Records for this exercise section start
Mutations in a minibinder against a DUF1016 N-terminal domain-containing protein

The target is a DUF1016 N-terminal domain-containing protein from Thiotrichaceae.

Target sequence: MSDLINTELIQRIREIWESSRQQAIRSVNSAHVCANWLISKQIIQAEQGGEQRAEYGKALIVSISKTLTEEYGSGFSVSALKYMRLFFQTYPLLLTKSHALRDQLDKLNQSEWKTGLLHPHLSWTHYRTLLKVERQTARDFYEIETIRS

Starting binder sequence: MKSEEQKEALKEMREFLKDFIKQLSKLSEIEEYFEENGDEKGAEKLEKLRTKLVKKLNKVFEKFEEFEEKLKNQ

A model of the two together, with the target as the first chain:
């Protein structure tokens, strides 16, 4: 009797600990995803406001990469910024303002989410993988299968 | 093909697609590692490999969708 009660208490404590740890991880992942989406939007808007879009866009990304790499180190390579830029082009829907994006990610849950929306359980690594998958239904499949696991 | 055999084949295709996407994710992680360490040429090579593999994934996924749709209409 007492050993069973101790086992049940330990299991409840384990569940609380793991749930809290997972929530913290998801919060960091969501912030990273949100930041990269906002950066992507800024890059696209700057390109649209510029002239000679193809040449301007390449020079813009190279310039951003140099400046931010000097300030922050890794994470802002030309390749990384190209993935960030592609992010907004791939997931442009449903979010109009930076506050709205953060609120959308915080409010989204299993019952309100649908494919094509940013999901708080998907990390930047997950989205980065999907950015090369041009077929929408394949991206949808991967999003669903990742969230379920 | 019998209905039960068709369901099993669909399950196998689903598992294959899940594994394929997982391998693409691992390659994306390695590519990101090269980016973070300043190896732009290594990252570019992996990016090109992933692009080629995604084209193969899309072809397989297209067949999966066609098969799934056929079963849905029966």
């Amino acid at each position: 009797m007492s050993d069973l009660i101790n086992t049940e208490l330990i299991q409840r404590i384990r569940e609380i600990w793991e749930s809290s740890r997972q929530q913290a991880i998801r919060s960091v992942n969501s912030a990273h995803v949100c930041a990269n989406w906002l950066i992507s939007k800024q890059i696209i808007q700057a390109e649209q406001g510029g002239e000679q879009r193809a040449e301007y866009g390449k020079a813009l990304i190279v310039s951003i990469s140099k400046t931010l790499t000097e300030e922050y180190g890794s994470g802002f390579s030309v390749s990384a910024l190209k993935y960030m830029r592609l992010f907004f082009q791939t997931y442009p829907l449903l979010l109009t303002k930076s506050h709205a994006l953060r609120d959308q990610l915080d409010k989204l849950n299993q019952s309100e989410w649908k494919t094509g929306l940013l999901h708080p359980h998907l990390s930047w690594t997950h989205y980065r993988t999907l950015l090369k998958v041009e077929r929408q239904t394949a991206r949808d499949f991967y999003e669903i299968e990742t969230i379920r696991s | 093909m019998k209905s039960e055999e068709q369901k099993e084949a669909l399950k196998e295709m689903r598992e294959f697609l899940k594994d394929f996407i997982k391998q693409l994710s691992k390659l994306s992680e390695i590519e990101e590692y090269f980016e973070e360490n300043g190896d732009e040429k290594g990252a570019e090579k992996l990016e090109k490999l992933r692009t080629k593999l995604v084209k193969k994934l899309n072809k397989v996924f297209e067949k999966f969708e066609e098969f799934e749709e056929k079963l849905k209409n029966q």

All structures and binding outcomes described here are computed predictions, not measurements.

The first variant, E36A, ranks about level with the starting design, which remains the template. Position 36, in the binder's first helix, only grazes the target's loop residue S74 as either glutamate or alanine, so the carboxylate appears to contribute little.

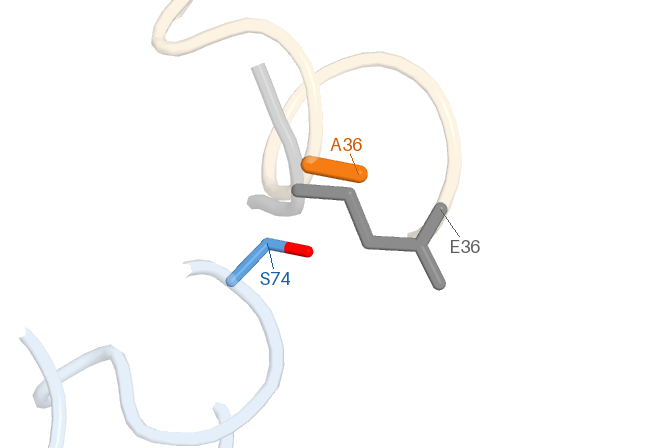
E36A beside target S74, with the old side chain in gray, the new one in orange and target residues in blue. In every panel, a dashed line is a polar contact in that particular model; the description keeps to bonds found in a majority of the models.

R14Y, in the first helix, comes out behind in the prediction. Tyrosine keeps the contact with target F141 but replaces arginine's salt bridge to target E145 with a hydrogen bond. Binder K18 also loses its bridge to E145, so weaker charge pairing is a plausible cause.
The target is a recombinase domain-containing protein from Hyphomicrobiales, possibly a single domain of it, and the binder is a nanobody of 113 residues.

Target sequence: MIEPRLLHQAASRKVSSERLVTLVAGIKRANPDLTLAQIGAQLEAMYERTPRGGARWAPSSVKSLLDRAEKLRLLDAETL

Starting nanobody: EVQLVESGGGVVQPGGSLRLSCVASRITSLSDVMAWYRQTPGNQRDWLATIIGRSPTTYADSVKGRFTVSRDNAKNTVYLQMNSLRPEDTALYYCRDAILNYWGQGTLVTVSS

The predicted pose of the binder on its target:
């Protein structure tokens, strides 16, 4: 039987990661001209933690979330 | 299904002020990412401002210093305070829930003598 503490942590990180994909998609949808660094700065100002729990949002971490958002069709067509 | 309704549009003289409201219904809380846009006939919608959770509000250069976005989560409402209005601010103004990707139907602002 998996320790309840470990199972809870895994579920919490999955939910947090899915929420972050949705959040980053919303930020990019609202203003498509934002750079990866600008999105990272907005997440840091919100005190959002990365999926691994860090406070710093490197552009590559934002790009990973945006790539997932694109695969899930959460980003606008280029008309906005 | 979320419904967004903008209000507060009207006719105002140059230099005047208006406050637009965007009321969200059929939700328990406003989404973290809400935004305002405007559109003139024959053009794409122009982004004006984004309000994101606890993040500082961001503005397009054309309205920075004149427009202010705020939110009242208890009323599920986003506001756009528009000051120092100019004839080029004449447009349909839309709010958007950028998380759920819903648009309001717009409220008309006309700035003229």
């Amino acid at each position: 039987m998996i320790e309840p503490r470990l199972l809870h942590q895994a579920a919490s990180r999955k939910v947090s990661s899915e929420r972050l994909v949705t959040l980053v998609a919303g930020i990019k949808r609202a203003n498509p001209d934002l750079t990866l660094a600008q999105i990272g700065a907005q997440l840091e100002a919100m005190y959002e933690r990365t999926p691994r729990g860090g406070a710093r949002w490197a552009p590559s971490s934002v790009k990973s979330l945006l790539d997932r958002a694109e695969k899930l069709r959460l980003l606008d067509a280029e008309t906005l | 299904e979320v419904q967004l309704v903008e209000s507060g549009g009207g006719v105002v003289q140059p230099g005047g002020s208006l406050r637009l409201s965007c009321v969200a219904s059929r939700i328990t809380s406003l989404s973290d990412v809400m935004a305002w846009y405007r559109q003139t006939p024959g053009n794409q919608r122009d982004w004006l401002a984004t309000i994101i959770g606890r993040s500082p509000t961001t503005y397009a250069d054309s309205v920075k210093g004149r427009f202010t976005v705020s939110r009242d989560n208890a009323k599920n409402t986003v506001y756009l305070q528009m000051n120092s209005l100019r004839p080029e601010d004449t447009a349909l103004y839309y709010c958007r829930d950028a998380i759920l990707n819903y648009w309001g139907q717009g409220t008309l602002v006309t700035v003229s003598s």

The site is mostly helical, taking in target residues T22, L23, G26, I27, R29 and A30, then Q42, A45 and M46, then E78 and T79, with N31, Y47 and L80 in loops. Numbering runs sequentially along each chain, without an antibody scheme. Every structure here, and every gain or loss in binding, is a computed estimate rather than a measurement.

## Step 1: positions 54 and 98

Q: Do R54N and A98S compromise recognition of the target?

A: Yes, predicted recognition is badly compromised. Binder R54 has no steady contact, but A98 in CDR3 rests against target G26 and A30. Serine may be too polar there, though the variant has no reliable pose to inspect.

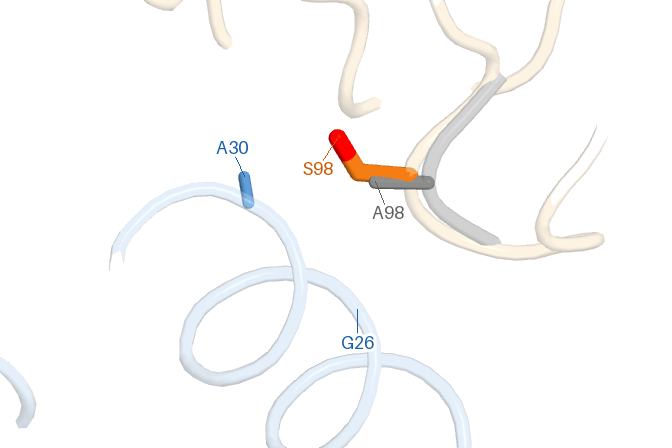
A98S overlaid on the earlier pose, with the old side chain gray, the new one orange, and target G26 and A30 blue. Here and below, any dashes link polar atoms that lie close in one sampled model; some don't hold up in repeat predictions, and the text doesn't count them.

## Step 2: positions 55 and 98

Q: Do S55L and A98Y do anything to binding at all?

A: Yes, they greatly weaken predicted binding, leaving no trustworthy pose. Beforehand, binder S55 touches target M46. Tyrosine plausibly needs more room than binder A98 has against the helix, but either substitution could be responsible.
Records for this exercise section end
Assignment → Among the lines above, the one with "Q: Do R54N and" opens the part to repeat and the one with "Q: Do S55L and" closes it; repeat only that part exactly, with no pictures.

Expected answer →
Q: Do R54N and A98S compromise recognition of the target?

A: Yes, predicted recognition is badly compromised. Binder R54 has no steady contact, but A98 in CDR3 rests against target G26 and A30. Serine may be too polar there, though the variant has no reliable pose to inspect.

A98S overlaid on the earlier pose, with the old side chain gray, the new one orange, and target G26 and A30 blue. Here and below, any dashes link polar atoms that lie close in one sampled model; some don't hold up in repeat predictions, and the text doesn't count them.

## Step 2: positions 55 and 98

Q: Do S55L and A98Y do anything to binding at all?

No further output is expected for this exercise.